Der Stein des verfassungsgerichtlichen Anstosses ist dabei die Grundsteuer B: Sie bemisst sich nach einem von der Steuerverwaltung festgelegten Einheitswert, multipliziert mit einer Steuermesszahl nach Art der Bebauung und dem von den Gemeinden festgelegten Hebesatz. In den westlichen Bundesländern basieren die Einheitswerte auf Erhebungen aus dem Jahr 1964. Sie hätten eigentlich alle sechs Jahre aktualisiert werden sollten, worauf dann allerdings verzichtet wurde. Eben deshalb sind sie nun wohl nicht mehr verfassungskonform.

"Es gab einen Aufruf an alle Bürgermeister", erzählt Trost, der sich gemeinsam mit dem gesamten Marbacher Gemeinderat der Initiative "Grundsteuer: Zeitgemäß!" angeschlossen hat, "ebenso Stimmen aus dem Gemeinderat, die darauf gedrängt haben." Die Initiative setzt sich für eine reine Bodenwertsteuer ein, die nur den Grundbesitz besteuert, während die bisherige Grundsteuer auch die Bebauung der Grundstücke belastet.

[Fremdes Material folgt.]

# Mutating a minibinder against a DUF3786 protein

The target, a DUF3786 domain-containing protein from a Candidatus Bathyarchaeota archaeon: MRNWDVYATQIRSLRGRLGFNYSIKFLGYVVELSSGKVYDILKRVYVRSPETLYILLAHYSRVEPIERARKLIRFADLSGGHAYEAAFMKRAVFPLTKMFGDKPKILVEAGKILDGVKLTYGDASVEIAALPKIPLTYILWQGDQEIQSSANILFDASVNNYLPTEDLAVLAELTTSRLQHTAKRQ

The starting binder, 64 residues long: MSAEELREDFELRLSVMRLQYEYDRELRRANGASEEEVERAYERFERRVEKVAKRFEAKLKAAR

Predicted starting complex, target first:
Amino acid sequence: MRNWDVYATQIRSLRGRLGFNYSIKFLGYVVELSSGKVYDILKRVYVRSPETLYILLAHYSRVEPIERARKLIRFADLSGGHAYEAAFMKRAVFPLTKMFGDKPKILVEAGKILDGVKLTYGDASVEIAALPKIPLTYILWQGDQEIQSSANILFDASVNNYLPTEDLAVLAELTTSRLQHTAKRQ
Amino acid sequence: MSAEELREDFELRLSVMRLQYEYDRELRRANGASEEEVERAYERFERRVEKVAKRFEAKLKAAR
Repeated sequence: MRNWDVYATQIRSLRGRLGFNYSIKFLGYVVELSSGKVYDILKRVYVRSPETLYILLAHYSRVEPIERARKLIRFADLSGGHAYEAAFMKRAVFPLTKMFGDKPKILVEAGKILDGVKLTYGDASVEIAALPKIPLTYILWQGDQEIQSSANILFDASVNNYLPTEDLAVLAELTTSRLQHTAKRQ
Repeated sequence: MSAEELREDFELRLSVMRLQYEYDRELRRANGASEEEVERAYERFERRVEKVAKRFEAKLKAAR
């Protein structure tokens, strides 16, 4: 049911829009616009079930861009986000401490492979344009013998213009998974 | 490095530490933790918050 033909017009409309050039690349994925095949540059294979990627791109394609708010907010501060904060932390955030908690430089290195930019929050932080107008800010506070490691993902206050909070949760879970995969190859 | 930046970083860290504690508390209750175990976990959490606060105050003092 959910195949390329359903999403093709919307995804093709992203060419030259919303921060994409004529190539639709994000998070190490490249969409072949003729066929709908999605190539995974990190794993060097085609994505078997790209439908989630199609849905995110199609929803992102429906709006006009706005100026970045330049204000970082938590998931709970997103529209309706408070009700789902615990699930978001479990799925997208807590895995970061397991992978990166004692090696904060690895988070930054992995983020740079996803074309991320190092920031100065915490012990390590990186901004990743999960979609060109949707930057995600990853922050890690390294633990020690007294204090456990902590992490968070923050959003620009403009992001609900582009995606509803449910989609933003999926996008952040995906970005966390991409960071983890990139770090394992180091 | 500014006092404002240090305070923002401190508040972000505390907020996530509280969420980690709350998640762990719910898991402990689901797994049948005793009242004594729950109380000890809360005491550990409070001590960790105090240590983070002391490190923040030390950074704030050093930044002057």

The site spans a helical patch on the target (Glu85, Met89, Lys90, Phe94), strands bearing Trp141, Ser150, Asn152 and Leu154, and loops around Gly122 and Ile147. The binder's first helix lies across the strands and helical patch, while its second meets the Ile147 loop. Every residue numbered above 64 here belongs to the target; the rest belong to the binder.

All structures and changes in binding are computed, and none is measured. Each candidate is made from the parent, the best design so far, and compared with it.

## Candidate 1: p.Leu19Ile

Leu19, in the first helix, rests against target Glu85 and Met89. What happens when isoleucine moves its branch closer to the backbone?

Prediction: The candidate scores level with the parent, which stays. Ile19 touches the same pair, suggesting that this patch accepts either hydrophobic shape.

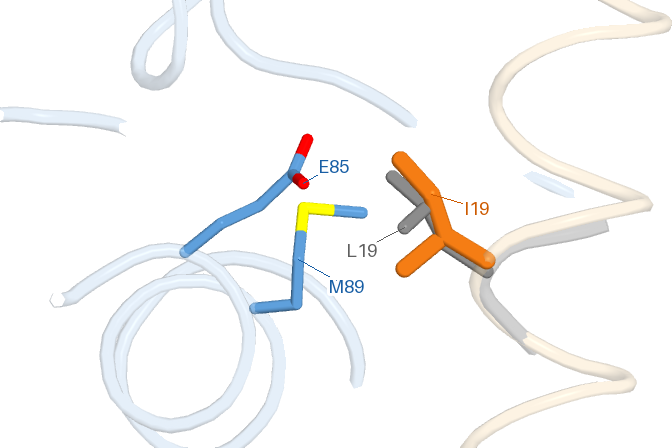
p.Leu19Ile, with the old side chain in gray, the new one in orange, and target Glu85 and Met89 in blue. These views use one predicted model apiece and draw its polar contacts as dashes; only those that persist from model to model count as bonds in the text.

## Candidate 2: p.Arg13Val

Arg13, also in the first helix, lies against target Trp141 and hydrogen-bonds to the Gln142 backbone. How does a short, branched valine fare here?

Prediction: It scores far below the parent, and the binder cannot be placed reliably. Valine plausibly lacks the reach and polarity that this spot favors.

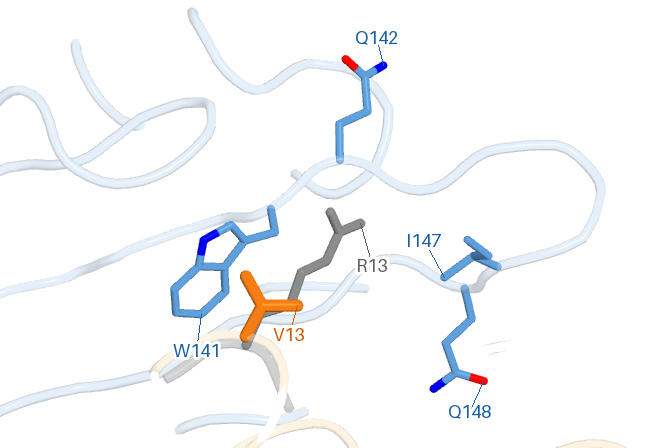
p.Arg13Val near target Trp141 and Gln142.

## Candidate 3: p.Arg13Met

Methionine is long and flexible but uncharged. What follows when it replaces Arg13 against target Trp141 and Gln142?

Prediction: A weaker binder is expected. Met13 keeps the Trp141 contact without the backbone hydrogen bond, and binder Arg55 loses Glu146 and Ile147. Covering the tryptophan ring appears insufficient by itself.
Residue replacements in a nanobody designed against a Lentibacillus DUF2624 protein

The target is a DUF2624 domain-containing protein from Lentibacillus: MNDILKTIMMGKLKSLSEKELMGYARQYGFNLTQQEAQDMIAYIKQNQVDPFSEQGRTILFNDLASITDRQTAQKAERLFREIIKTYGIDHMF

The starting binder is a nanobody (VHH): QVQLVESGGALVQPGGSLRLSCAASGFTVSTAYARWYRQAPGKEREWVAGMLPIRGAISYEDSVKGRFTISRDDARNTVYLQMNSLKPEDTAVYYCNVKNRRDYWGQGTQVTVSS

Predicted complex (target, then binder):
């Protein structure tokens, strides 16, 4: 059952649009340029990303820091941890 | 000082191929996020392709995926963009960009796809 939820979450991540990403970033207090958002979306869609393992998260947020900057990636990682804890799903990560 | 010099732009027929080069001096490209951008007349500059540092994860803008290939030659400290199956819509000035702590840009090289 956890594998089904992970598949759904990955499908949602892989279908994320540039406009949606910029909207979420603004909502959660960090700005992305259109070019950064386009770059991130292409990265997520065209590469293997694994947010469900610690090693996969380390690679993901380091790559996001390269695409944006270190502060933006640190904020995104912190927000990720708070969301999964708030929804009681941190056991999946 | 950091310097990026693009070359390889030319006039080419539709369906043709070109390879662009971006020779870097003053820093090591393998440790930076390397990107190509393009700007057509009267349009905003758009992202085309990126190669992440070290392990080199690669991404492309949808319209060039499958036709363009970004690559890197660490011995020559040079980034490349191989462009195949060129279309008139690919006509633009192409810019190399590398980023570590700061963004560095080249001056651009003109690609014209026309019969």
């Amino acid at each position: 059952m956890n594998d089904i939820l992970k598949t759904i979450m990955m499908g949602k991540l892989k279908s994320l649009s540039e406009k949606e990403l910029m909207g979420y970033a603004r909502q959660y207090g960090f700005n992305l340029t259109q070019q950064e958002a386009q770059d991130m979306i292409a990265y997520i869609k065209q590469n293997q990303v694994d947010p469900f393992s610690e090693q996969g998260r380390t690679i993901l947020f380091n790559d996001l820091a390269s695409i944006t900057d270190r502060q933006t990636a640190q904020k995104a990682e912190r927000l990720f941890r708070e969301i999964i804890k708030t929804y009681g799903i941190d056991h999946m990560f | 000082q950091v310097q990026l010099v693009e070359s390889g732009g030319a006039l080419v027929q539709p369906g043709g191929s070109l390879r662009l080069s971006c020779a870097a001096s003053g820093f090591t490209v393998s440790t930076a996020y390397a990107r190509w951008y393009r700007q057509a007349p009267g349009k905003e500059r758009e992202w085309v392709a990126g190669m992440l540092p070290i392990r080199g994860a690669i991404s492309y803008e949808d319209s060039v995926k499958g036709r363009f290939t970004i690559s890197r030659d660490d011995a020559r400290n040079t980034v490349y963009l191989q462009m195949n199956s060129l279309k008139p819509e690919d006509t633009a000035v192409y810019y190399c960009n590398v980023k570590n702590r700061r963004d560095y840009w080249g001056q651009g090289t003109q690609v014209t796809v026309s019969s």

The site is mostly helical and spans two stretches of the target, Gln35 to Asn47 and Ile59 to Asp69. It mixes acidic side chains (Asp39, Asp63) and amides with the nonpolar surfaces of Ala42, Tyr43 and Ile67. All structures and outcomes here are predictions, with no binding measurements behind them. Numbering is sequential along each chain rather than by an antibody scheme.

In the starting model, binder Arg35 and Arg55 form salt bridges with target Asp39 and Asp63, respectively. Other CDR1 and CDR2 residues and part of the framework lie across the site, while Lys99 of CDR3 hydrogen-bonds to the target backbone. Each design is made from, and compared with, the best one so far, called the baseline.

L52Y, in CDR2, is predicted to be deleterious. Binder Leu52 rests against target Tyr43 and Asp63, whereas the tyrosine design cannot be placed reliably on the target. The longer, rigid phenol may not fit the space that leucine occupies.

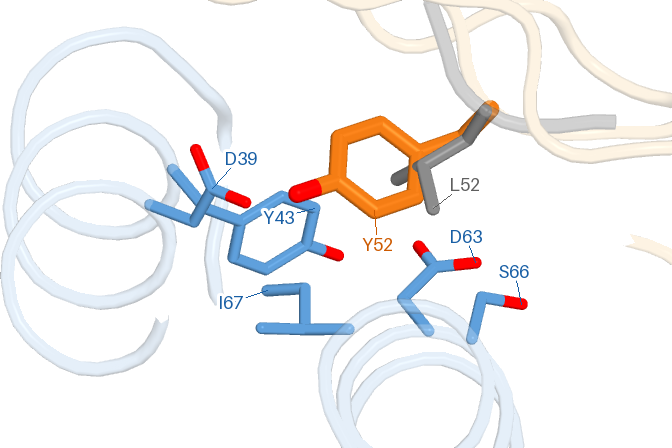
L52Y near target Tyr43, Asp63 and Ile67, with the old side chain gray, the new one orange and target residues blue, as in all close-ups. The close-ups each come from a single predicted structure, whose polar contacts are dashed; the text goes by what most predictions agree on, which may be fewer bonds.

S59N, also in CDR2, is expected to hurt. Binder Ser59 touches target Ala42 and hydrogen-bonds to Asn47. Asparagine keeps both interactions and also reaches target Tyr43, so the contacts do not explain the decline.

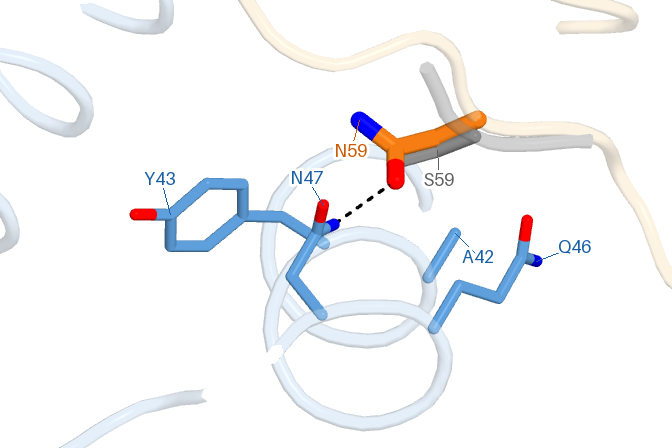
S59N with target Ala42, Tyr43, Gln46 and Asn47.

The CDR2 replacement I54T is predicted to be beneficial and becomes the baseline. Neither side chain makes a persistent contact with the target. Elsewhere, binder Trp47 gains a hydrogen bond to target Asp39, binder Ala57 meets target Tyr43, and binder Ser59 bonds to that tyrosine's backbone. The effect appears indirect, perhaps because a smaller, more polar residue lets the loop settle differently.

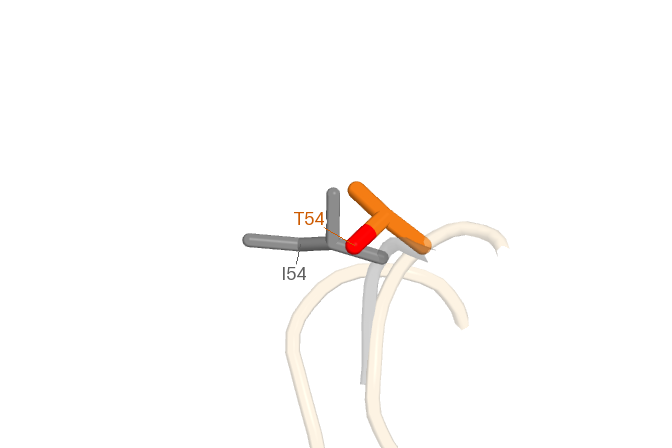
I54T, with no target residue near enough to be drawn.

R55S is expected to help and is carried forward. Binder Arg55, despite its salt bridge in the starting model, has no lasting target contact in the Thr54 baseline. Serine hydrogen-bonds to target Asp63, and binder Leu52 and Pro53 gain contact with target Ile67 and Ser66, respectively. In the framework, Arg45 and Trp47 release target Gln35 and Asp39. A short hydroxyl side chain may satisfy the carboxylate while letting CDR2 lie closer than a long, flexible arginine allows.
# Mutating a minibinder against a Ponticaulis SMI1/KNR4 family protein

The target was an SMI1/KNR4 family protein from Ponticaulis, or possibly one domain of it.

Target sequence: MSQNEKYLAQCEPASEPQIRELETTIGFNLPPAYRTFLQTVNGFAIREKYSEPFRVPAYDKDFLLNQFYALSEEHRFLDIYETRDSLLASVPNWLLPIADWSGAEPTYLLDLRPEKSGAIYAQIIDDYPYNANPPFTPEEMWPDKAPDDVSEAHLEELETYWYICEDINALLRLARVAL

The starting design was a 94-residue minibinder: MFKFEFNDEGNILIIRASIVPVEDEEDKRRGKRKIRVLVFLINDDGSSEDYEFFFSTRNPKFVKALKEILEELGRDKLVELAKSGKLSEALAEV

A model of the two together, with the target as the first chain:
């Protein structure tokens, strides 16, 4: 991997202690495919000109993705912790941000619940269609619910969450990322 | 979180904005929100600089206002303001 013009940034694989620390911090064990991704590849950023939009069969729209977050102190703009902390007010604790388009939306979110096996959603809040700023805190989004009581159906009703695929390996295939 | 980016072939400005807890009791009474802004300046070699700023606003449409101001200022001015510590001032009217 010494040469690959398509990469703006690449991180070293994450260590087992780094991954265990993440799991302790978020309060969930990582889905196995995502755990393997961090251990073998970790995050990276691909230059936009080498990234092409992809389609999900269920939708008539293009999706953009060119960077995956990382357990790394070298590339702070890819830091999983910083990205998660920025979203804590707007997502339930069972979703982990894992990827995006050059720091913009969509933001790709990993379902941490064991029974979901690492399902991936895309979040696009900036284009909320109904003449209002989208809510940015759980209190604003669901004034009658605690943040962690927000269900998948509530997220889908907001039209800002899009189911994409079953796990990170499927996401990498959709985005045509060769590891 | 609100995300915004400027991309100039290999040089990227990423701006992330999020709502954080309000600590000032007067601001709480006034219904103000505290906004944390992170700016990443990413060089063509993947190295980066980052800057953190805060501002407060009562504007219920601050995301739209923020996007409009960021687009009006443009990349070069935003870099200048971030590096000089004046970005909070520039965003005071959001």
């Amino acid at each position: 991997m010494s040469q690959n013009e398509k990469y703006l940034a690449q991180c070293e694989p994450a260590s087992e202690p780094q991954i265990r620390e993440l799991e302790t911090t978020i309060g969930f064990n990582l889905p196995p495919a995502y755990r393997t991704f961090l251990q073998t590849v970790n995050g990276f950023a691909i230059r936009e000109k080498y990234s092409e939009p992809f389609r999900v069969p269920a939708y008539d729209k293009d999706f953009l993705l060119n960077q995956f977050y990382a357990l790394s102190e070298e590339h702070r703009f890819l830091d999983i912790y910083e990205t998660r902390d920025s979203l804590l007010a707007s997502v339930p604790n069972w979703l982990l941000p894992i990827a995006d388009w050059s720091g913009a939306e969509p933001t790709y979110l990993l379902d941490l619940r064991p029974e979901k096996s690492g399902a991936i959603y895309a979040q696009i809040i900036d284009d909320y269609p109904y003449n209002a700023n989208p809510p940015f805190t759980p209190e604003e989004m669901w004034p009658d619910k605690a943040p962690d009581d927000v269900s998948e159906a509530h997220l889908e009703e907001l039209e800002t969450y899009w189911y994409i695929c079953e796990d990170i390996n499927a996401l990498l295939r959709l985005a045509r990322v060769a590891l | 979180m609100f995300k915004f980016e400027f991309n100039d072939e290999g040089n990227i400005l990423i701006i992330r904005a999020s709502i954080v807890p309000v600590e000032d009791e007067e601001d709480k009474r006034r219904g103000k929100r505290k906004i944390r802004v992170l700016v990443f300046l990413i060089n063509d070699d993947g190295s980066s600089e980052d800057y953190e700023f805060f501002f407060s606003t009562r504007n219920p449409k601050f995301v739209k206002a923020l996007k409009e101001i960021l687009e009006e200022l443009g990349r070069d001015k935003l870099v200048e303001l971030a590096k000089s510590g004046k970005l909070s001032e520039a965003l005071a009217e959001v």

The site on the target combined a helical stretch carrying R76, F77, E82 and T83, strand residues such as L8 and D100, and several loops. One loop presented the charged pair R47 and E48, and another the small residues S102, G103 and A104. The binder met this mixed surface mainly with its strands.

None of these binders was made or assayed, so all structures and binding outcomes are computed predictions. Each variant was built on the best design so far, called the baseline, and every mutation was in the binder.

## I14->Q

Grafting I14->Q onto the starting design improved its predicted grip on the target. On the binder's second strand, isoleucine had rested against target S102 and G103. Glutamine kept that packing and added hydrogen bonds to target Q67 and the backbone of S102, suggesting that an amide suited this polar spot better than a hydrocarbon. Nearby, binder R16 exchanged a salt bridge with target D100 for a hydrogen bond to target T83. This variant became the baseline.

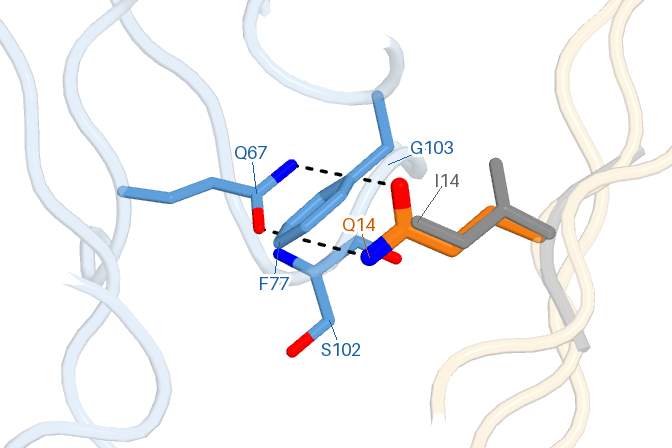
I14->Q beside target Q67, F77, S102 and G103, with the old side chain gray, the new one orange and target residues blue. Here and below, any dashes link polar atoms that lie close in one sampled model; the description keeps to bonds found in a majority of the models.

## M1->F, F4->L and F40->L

Komplizierte Verfahren zur Wertermittlung würden entfallen

Ein Argument für die reine Bodenwertsteuer ist für Trost, dass sie wesentlich einfacher zu handhaben wäre. Die Bodenrichtwerte müssen nicht eigens ermittelt werden, sie werden ohnehin alle zwei Jahre von Gutachterausschüssen neu festgelegt, auf der Grundlage der Grundstücksverkäufe der letzten zwölf Monate. Multipliziert mit dem Hebesatz, ergibt sich die Steuer. Ein kompliziertes Verfahren zur Bewertung der Gebäude würde entfallen.

Trost kennt das Problem: ein Bau ist generalsaniert, bei einem anderen wurde nur das Dachgeschoss ausgebaut. Wer soll auf welche Weise jeweils den Wert ermitteln? Zu akzeptablen Lösungen zu gelangen, würde einen hohen Personal – und Zeitaufwand erfordern. Und die Zeit ist knapp: Lehnt das Verfassungsgericht, wie zu erwarten, die bestehende Grundsteuer ab, haben die Gesetzgeber voraussichtlich zwei bis drei Jahre Zeit. Ist dann keine Lösung gefunden, wird die Grundsteuer ausgesetzt – schön für den Steuerzahler, weniger für die Finanzlage der Kommunen, die dann ihren Aufgaben mangels Einnahmen nur noch in beschränktem Umfang nachkommen können.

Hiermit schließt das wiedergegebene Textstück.